While both countries continue to rely heavily on oil and gas imports, Moody’s expects China’s oil demand to grow only marginally and peak at around 800 million tonnes per annum (mmtpa) by 2030, due to slower economic growth and a shift towards clean energy. Refining capacity in China is also near the state-mandated cap of 1 billion tonnes, the report noted.
   
Meanwhile, the report warned that India’s reliance on imports will increase if it fails to reverse the decline in domestic production, while Chinese national oil companies (NOCs) are poised to outperform their Indian counterparts in production growth over the next 3–5 years. This growth will be driven by investments in complex shale gas and offshore projects. In contrast, Indian NOCs are grappling with ageing wells and slow investment momentum.
 
“Additionally, Chinese NOCs’ greater value chain integration mitigates earnings volatility, and they have lower leverage and higher interest coverage,” the report said. As a result, rated Chinese NOCs will maintain their credit advantage over rated Indian NOCs, Moody’s predicted. 
 
Policy play
 
Government policies in India, especially fuel price controls, will continue to have a more significant impact on the operations of NOCs, the report stated. While both countries aim to ensure price stability and adequate supply, the effect is more pronounced in India, where pricing mechanisms have led to greater volatility in earnings and cash flows, Moody’s said.
 
India also relies more heavily on taxes and dividends from its petroleum sector to support its fiscal budget than China.
 
“Chinese NOCs continue to invest heavily in exploration and development to enhance self-sufficiency.

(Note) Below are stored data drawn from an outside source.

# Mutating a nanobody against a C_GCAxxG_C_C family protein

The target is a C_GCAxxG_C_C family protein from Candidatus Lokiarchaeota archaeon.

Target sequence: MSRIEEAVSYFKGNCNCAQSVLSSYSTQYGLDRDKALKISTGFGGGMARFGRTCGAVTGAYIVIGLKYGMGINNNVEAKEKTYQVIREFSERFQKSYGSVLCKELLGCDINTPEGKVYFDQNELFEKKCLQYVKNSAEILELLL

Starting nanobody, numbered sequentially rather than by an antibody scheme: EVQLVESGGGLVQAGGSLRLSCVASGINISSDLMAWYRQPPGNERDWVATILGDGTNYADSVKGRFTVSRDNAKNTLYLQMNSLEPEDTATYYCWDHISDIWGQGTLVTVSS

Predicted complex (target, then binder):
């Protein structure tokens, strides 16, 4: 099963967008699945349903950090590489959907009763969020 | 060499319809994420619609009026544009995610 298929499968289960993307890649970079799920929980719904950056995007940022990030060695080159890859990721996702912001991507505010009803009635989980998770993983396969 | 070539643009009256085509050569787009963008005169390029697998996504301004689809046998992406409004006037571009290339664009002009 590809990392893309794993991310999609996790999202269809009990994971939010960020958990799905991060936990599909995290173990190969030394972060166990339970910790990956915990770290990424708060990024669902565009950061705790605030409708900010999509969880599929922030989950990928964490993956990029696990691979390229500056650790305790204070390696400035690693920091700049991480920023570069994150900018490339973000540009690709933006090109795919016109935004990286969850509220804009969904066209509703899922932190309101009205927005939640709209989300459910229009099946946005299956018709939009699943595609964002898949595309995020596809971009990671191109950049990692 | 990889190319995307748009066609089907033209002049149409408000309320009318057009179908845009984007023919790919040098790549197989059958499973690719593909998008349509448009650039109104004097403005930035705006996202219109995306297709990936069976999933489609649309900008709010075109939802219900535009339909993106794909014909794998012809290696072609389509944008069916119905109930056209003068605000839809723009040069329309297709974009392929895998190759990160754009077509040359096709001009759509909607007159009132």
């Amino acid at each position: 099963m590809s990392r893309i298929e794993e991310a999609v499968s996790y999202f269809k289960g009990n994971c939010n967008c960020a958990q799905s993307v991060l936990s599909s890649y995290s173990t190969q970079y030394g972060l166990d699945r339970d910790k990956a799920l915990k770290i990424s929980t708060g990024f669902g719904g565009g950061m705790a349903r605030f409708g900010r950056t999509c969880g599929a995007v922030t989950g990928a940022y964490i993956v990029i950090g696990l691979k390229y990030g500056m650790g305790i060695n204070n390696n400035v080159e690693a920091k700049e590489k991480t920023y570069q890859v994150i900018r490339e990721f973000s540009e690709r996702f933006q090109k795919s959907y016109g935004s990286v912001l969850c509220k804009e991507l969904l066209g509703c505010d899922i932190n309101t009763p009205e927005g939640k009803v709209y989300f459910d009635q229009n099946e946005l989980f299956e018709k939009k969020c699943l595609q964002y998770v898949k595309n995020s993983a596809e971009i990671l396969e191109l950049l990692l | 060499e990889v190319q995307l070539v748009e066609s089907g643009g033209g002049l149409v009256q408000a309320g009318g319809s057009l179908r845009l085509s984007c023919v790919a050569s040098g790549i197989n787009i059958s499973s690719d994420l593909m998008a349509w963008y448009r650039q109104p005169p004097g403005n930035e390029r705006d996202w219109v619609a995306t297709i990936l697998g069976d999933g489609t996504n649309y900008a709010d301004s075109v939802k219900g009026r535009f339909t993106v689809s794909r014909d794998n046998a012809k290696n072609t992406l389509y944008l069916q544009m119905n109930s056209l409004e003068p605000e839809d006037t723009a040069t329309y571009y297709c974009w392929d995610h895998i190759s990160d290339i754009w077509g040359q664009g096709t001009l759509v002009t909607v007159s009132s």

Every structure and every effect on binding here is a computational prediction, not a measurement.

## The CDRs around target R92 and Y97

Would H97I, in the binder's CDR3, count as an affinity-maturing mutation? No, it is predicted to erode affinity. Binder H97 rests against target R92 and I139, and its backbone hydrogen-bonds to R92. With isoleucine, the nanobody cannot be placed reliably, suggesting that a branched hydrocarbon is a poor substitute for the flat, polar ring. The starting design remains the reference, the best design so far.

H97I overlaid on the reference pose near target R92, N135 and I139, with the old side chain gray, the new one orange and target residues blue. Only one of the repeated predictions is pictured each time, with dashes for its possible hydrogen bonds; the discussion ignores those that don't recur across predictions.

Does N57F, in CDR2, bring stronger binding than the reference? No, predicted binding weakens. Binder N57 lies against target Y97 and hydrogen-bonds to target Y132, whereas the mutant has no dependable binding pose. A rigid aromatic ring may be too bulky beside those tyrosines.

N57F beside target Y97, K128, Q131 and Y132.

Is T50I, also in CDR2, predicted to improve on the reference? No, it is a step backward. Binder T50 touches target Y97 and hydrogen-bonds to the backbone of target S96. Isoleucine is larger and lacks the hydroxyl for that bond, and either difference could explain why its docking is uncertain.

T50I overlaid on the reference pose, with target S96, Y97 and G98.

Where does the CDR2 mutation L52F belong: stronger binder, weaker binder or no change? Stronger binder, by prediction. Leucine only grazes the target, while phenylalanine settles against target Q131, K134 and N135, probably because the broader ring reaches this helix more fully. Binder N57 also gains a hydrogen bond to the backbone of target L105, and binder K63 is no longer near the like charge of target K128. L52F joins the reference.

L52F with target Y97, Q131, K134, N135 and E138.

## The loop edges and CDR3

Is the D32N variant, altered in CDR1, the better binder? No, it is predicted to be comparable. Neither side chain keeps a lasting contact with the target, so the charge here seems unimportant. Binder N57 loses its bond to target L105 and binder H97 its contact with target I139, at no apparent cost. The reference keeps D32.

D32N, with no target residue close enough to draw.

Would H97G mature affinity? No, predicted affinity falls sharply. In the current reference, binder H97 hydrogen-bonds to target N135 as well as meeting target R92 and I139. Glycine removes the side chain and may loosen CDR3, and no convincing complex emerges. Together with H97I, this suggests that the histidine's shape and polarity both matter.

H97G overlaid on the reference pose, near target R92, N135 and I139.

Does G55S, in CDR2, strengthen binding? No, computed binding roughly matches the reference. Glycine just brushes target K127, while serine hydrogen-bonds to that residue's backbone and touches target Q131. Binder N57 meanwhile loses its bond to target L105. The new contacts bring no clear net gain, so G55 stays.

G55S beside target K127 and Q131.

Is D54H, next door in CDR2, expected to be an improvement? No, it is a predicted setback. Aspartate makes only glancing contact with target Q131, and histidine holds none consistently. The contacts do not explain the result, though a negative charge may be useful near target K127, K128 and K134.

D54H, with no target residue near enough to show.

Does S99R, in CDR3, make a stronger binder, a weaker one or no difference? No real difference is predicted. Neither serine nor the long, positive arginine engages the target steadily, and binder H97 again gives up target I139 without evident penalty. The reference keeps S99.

Their investments in downstream refining and petrochemical sectors will gradually decline over the next 3–5 years as most major projects have been completed. By contrast, NOCs in India will still invest heavily to expand refining and petrochemical facilities over the next five years to meet growing domestic demand,” the report added.
 
Government policies in China are more market-oriented. The report noted that with carbon regulation still evolving in India, Indian NOCs face less immediate pressure to invest in green technologies compared to their Chinese counterparts, who face stricter rules and are required to transition to greener practices more rapidly.